Development of protein 3-D structural comparison methods is important in understanding protein functions. At the same time, developing such a method is very challenging. In the last 40 years, ever since the development of the first automated structural method, ~200 papers were published using different representations of structures. The existing methods can be divided into five categories: sequence-, distance-, secondary structure-, geometry-based, and network-based structural comparisons. Each has its uniqueness, but also limitations. We have developed a novel method where the 3-D structure of a protein is modeled using the concept of Triangular Spatial Relationship (TSR), where triangles are constructed with the C_α atoms of a protein as vertices. Every triangle is represented using an integer, which we denote as “key,” A key is computed using the length, angle, and vertex labels based on a rule-based formula, which ensures assignment of the same key to identical TSRs across proteins. A structure is thereby represented by a vector of integers. Our method is able to accurately quantify similarity of structure or substructure by matching numbers of identical keys between two proteins. The uniqueness of our method includes: (i) a unique way to represent structures to avoid performing structural superimposition; (ii) use of triangles to represent substructures as it is the simplest primitive to capture shape; (iii) complex structure comparison is achieved by matching integers corresponding to multiple TSRs. Every substructure of one protein is compared to every other substructure in a different protein. The method is used in the studies of proteases and kinases because they play essential roles in cell signaling, and a majority of these constitute drug targets. The new motifs or substructures we identified specifically for proteases and kinases provide a deeper insight into their structural relations. Furthermore, the method provides a unique way to study protein conformational changes. In addition, the results from CATH and SCOP data sets clearly demonstrate that our method can distinguish alpha helices from beta pleated sheets and vice versa. Our method has the potential to be developed into a powerful tool for efficient structure-BLAST search and comparison, just as BLAST is for sequence search and alignment.

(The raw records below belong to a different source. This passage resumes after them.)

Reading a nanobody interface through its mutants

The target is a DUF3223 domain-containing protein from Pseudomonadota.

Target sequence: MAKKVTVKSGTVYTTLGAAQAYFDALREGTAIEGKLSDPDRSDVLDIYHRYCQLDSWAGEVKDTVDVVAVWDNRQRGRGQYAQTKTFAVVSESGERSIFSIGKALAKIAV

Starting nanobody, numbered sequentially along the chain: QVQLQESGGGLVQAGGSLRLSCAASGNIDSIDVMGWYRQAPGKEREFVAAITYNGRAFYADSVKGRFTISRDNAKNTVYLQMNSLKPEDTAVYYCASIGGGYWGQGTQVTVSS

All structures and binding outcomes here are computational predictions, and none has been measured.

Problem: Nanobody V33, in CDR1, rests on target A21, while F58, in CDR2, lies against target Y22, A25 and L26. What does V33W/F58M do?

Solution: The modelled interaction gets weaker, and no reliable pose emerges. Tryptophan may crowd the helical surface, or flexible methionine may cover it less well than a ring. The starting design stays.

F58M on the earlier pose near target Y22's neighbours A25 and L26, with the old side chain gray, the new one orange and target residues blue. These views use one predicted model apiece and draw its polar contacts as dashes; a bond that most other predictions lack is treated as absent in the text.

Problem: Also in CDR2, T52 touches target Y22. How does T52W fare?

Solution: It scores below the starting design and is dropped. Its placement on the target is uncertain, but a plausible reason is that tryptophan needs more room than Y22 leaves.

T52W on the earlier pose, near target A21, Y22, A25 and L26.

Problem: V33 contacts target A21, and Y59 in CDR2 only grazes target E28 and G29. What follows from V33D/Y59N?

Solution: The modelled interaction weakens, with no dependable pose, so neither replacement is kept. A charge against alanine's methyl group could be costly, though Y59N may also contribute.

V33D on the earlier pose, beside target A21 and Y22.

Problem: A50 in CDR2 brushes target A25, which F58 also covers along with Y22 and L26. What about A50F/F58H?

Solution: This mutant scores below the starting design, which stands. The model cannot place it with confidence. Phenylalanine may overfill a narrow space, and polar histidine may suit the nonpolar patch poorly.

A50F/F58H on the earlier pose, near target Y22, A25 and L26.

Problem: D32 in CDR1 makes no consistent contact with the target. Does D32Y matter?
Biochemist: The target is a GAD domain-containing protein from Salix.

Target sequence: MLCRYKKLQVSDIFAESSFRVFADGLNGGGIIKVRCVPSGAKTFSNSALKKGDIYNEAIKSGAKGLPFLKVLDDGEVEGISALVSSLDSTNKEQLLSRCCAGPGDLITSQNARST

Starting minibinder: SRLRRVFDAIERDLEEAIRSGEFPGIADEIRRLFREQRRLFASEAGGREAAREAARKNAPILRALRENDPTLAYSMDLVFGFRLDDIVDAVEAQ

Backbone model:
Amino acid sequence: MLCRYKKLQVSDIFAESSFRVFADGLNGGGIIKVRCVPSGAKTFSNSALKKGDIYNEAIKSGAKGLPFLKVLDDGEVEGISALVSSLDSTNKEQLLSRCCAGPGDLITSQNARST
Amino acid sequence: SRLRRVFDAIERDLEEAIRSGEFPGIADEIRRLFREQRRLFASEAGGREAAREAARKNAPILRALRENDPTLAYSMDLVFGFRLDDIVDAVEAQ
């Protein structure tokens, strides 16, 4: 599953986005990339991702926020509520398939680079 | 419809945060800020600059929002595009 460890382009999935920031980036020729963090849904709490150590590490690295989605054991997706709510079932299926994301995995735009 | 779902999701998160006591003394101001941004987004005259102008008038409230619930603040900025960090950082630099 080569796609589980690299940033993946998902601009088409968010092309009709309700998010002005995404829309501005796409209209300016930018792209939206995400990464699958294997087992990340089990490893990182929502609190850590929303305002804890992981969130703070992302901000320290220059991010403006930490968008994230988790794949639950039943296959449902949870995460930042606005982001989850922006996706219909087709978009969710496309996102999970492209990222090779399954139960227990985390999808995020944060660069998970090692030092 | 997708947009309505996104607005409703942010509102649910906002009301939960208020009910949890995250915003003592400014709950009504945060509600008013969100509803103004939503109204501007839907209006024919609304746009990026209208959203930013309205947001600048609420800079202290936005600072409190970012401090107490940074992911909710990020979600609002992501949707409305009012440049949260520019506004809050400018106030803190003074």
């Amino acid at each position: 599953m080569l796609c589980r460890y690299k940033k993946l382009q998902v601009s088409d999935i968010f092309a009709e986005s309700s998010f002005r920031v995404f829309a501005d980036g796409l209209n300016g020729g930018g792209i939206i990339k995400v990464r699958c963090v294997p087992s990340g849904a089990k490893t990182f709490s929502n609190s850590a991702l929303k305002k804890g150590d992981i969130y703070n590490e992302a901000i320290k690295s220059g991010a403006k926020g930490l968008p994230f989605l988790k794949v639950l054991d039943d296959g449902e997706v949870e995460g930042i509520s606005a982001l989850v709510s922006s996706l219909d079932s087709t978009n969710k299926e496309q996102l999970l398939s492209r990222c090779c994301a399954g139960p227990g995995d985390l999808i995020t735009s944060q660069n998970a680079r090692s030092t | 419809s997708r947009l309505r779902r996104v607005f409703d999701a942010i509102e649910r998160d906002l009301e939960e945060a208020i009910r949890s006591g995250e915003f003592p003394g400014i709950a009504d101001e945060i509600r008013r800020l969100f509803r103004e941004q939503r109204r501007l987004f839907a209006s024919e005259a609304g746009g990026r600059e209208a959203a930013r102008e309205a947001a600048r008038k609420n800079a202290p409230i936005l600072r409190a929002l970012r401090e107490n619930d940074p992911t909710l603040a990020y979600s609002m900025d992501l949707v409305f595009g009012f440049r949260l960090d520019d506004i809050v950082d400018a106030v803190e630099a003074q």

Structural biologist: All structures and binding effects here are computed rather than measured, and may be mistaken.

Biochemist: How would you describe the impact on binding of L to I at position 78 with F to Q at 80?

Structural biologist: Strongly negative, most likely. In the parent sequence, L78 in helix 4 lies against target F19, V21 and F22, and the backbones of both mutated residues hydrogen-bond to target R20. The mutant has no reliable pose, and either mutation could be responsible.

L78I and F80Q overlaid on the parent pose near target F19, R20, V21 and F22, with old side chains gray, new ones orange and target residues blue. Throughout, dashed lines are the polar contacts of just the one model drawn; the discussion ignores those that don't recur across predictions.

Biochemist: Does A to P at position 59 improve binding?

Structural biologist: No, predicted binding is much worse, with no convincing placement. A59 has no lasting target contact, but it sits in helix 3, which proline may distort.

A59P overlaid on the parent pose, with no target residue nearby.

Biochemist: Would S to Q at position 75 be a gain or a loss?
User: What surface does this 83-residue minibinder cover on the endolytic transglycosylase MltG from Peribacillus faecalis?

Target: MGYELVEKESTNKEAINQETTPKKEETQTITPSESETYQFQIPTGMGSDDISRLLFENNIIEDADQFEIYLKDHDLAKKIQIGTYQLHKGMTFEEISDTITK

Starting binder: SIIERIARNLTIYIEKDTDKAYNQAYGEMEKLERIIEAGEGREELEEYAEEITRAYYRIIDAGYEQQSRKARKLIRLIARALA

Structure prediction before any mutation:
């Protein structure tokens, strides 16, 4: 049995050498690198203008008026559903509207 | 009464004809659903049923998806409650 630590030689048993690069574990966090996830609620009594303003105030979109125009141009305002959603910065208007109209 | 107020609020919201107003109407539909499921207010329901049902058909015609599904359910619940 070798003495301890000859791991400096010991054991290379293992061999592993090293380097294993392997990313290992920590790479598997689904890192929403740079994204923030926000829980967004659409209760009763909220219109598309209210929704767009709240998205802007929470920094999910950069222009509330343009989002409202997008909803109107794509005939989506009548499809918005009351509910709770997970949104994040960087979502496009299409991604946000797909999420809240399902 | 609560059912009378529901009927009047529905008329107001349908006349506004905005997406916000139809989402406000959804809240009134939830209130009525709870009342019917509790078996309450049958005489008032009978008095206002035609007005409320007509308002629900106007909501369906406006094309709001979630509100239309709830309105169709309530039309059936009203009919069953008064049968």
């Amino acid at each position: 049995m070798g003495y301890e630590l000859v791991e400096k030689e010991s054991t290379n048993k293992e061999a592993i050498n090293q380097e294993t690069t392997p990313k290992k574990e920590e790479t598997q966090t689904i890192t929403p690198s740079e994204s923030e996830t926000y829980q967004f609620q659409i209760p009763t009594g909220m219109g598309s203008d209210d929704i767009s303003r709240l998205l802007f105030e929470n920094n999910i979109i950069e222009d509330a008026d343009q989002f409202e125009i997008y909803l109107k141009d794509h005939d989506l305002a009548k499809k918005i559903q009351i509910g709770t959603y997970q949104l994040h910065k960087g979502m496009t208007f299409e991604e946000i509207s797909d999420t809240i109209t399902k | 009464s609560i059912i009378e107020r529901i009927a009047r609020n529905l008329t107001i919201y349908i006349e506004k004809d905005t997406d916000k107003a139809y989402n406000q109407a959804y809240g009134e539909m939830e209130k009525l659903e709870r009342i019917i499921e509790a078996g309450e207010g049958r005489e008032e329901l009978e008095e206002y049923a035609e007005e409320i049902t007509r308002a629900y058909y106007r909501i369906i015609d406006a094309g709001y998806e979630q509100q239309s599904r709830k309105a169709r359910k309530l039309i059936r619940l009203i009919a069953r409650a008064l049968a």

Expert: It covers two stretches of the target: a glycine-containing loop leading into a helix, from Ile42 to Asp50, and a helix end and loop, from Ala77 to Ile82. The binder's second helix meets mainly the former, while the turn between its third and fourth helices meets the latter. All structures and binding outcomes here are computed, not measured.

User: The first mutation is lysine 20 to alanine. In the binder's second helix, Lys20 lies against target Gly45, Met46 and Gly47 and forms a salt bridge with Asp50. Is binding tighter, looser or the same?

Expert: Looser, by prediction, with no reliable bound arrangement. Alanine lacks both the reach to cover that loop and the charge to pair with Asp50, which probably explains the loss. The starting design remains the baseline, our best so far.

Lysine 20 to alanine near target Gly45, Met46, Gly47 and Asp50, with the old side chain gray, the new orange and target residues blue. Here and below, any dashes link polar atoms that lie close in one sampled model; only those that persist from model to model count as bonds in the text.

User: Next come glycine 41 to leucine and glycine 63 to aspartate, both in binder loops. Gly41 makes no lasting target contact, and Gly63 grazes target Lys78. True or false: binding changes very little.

蛋白质3-D结构比较方法的开发对于理解蛋白质功能很重要。同时，开发这种方法非常具有挑战性。在过去的40年中，自从第一种自动化结构方法的开发以来，使用结构的不同表示形式发表了约200篇论文。现有的方法可以分为五类：顺序，距离，二级结构，基于几何和基于网络的结构比较。每个都有其独特性，也有局限性。我们已经开发出其中的蛋白的3-d结构使用三角空间关系（TSR），其中三角形构造与C的概念模型化的新方法_α蛋白质的原子作为顶点。每个三角形均使用整数表示，我们将其表示为“键”。根据基于规则的公式，使用长度，角度和顶点标签来计算键，以确保将相同的键分配给跨蛋白质的相同TSR。因此，结构由整数向量表示。我们的方法能够通过匹配两个蛋白质之间相同键的数量来准确地量化结构或亚结构的相似性。我们方法的独特性包括：（i）一种独特的方式来表示结构，以避免执行结构叠加；（ii）使用三角形表示子结构，因为它是捕获形状的最简单图元；（iii）通过匹配对应于多个TSR的整数来实现复杂的结构比较。将一种蛋白质的每个子结构与不同蛋白质中的其他每个子结构进行比较。该方法用于蛋白酶和激酶的研究，因为它们在细胞信号传导中起着至关重要的作用，并且其中大多数构成了药物靶标。我们专门为蛋白酶和激酶确定的新基序或亚结构为它们的结构关系提供了更深入的了解。此外，该方法提供了研究蛋白质构象变化的独特方法。此外，CATH和SCOP数据集的结果清楚地表明，我们的方法可以区分β褶皱床单和 我们专门为蛋白酶和激酶确定的新基序或亚结构为它们的结构关系提供了更深入的了解。此外，该方法提供了研究蛋白质构象变化的独特方法。此外，CATH和SCOP数据集的结果清楚地表明，我们的方法可以区分β褶皱床单和 我们专门为蛋白酶和激酶确定的新基序或亚结构为它们的结构关系提供了更深入的了解。此外，该方法提供了研究蛋白质构象变化的独特方法。此外，CATH和SCOP数据集的结果清楚地表明，我们的方法可以区分β褶皱床单和反之亦然。就像BLAST用于序列搜索和比对一样，我们的方法有可能被开发为用于高效结构-BLAST搜索和比较的强大工具。